チェリビダッケの1986年東京文化会館のブラームス…
作曲者 : BRAHMS, Johannes 1833-1897 独
曲名  : 交響曲 第4番 ホ短調 Op.98 (1884-85)
演奏者 : セルジュ・チェリビダッケ指揮 ミュンヘン・フィルハーモニー管弦楽団
CD番号 : ALTUS/ALT141〜2

私が九州に住んでいた頃に、セルジュ・チェリビダッケがミュンヘン・フィルハーモニー管弦楽団と来日して、すごいブラームスを聞かせたことが話題となったことがあった。
当時はとても聞きに行ける状況ではなく、諦めるしかなかったのだけれど、こうしてその録音を聞いてみて、その噂が本当だったことを再確認した次第である。
聞き始めてもう金縛りにあったみたいに止められず、結局そのまま最後のパッサカリアまで聞いてしまった。いや凄い演奏だ。構えの大きさがもうその辺の指揮者と格が違うと言うべきだろうか?
チェリビダッケの弟子だった知り合いの指揮者に彼のことを聞いた時、ホールによって響きが異なり、そのホールに一番あった演奏、バランスが大切だと言っていたことを思い出した。

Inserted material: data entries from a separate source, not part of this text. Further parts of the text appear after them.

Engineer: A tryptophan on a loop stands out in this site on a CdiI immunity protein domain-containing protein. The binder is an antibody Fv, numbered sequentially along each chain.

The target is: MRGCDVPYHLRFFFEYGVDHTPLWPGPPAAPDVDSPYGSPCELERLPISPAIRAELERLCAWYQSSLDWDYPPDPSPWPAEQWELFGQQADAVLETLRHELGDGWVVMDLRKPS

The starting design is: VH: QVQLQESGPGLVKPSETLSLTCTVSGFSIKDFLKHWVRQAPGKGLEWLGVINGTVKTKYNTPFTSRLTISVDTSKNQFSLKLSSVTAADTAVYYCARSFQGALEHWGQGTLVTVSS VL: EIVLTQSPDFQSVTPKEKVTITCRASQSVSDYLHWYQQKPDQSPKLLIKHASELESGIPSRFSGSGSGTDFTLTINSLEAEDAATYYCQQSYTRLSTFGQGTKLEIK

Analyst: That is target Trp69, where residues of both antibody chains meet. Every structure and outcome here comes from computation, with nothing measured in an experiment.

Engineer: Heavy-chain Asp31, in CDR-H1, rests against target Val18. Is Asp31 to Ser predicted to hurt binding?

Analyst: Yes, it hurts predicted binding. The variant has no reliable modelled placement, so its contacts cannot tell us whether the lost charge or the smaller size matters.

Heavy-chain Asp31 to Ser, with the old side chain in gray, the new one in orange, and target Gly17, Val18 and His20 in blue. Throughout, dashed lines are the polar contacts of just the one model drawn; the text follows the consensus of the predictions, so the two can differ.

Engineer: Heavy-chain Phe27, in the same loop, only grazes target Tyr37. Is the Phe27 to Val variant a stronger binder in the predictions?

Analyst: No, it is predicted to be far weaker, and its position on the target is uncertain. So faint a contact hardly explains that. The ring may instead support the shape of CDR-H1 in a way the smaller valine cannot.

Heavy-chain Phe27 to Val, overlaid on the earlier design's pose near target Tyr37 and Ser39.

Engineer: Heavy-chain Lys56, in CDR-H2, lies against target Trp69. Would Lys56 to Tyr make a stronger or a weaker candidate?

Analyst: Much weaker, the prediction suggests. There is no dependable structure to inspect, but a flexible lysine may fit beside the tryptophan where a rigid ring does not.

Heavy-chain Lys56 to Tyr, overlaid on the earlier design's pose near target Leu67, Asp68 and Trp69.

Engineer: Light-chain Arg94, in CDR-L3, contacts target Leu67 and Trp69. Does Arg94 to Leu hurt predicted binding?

東京文化会館でのライブ。そのホール・トーンを生かしたテンポ設定なのだろう。ゆったりとしたテンポがアンサンブル全体の集中力によって決して間延びせず、次から次へとフレーズが繋がっていく。そしてそれが大きなうねりをもたらしているのだ。
録音はライブながら素晴らしいもので、技術陣も大いに賞賛されてよいだろう。
しかし、このカンタービレ、時折思い切ったラレンタンドやリタルダンドをいれて、深い呼吸(ブレス)からくり出すフレーズの素晴らしさ!!速いテンポの部分をぐいぐいとドライブしつつ、聞かせどころでグイッとブレーキをかけて音楽の緊張を引き出す…。
第2楽章のフワリと宙に浮かぶような出だしをこんな風に聞かせたのは、フルトヴェングラー以来ではないだろうか?
最近、私はシュナイト指揮神奈川フィルの演奏でこの作品の名演を堪能したばかりだが、あの感動は実演なのでまた次元が違うので比べられないけれど、CDで聞くものとしてはまさにベストの演奏だと思う。
これが、今タワーレコードで1050円で売っているのだ。確か最初に出た時はかなりの金額で、すでにシュトゥットガルト放送とのグラモフォン盤を持っていて、それほどのチェリの追っかけでない私は買わずにいたのだけれど、1050円は魅力的!
で購入してみて感動しまくっているのである。
第2楽章は完全にやられてしまった…。まだ在庫ありとあるので、興味をお持ちなら今のうちにどうぞ!